_
A line not less frequently quoted was suggested for enquiry in a note on
_The Rape of Lucrece:--
Solamen miseris socios habuisse doloris--_:
But the author of this verse has not, I believe, been discovered.
MALONE. The 'Greek lambick' in the above note is not Greek. To a learned
friend I owe the following note. 'The _Quem Jupiter vult perdere_, &c.,
is said to be a translation of a fragment of _Euripides_ by Joshua
Barnes. There is, I believe, no such fragment at all. In Barnes's
_Euripides_, Cantab. 1694, fol. p. 515, is a fragment of Euripides with
a note which may explain the muddle of Boswell's correspondent:--
"[Greek: otau de daimonn handri porsunae kaka ton noun heblapse proton,]"

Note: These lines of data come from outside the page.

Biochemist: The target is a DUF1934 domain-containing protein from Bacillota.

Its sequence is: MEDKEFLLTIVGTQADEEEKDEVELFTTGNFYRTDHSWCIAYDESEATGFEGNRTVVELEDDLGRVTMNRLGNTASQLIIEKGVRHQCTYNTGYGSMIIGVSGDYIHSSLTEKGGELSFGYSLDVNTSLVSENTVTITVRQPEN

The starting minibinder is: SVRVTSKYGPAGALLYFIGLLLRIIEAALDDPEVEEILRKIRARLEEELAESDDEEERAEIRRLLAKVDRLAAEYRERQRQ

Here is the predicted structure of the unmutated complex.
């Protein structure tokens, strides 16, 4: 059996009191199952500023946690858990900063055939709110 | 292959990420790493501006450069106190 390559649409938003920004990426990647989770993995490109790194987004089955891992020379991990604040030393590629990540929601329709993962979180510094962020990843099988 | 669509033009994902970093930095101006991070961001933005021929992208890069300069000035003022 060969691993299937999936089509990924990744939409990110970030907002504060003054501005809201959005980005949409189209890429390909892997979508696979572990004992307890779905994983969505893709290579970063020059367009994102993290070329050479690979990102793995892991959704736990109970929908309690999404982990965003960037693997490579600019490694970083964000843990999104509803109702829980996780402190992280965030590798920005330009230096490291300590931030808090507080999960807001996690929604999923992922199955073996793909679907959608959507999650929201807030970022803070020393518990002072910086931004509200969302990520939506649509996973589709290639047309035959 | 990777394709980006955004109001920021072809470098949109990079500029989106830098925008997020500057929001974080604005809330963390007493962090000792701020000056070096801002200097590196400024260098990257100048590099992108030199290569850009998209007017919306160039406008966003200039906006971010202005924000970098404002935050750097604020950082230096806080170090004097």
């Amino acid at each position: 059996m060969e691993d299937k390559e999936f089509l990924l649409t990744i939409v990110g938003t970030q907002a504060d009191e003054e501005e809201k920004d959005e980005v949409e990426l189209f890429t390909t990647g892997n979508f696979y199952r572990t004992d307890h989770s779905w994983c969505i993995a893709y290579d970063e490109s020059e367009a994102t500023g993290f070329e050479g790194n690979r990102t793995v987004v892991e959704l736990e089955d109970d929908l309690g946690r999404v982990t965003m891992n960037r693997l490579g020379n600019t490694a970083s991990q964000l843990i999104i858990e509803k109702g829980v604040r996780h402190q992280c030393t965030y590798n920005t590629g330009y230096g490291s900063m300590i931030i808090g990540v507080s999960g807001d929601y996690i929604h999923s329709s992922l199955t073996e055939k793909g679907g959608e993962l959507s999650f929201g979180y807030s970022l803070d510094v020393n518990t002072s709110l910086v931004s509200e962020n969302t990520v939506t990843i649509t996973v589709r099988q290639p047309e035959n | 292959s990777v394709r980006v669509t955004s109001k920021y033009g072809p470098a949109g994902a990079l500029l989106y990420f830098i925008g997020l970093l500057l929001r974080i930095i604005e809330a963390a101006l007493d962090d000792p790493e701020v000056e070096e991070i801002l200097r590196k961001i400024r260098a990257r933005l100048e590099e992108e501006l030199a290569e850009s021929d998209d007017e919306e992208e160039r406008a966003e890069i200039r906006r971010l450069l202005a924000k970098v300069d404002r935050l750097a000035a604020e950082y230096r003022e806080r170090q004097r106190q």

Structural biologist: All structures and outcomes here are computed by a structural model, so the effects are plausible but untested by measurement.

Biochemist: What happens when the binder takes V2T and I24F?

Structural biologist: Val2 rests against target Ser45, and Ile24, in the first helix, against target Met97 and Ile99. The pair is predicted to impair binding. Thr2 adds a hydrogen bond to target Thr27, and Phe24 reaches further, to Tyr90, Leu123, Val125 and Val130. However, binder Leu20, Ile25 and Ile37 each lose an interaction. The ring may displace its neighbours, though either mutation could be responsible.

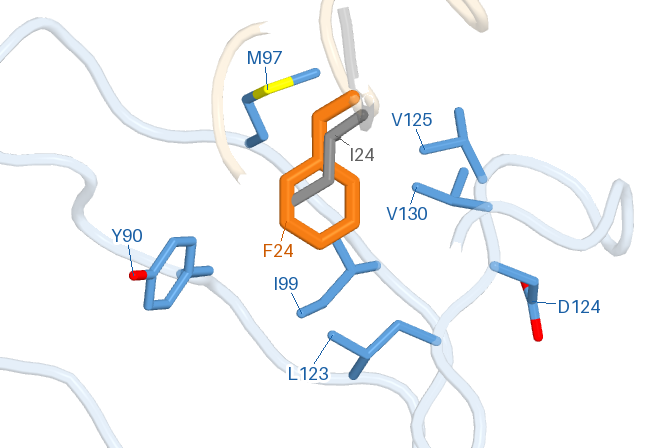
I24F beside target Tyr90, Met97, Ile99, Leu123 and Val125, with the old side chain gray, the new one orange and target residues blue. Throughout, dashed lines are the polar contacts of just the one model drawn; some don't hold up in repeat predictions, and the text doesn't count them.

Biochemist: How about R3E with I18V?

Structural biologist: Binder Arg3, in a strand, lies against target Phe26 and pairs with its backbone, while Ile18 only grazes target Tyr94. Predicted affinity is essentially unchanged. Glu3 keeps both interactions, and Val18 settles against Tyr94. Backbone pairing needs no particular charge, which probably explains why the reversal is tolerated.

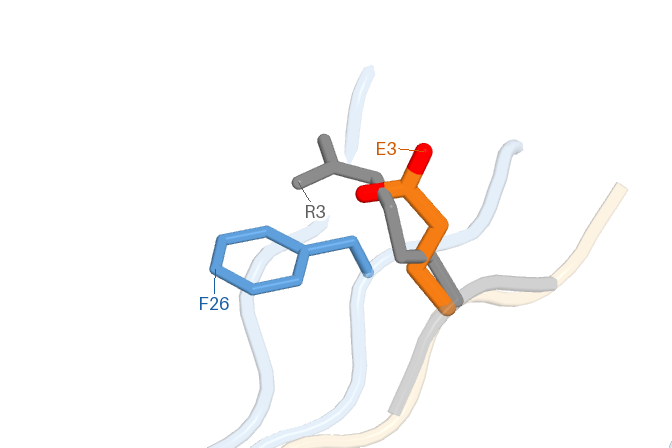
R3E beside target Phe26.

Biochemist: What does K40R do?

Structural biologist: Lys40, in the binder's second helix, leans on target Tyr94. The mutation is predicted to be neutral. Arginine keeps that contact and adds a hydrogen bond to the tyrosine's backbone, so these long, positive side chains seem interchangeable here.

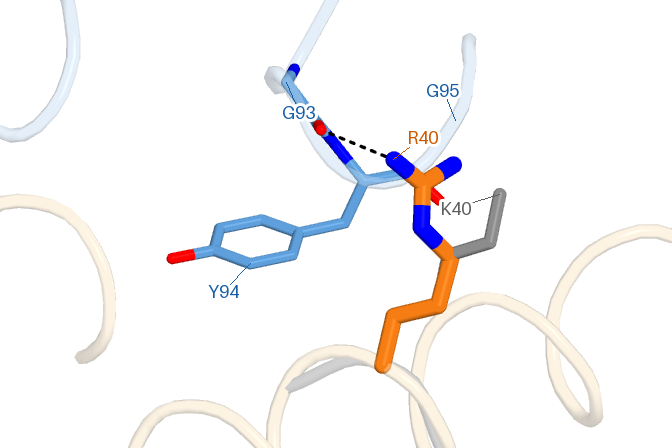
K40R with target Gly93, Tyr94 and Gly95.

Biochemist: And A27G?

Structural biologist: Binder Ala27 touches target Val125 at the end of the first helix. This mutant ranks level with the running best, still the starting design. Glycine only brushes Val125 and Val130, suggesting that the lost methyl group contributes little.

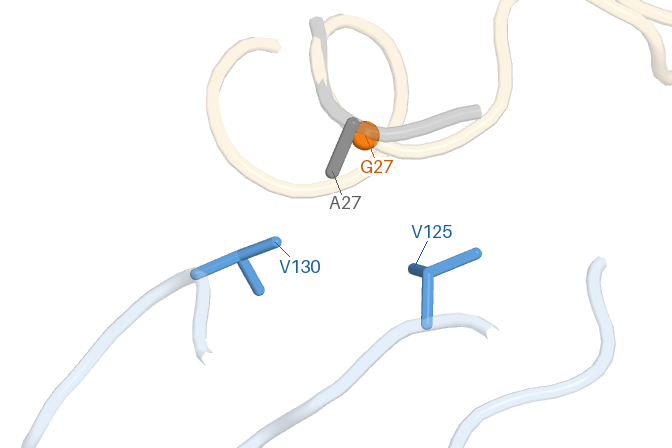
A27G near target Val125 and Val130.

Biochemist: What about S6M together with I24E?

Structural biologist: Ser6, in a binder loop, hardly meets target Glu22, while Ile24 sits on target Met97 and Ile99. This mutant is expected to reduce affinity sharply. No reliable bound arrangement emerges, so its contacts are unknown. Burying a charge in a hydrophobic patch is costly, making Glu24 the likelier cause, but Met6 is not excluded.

on which Barnes writes:--"Tale quid in Franciados nostrae [probably his
uncompleted poem on Edward III.] l. 3. _Certe ille deorum Arbiter
ultricem cum vult extendere dextram Dementat prius._"' See _ante_, ii.
445, note 1. Sir D. O. is, perhaps, Sir D'Anvers Osborne, whose death is
recorded in the _Gent. Mag._ 1753, p. 591. 'Sir D'Anvers Osborne, Bart.,
Governor of New York, soon after his arrival there; _in his garden.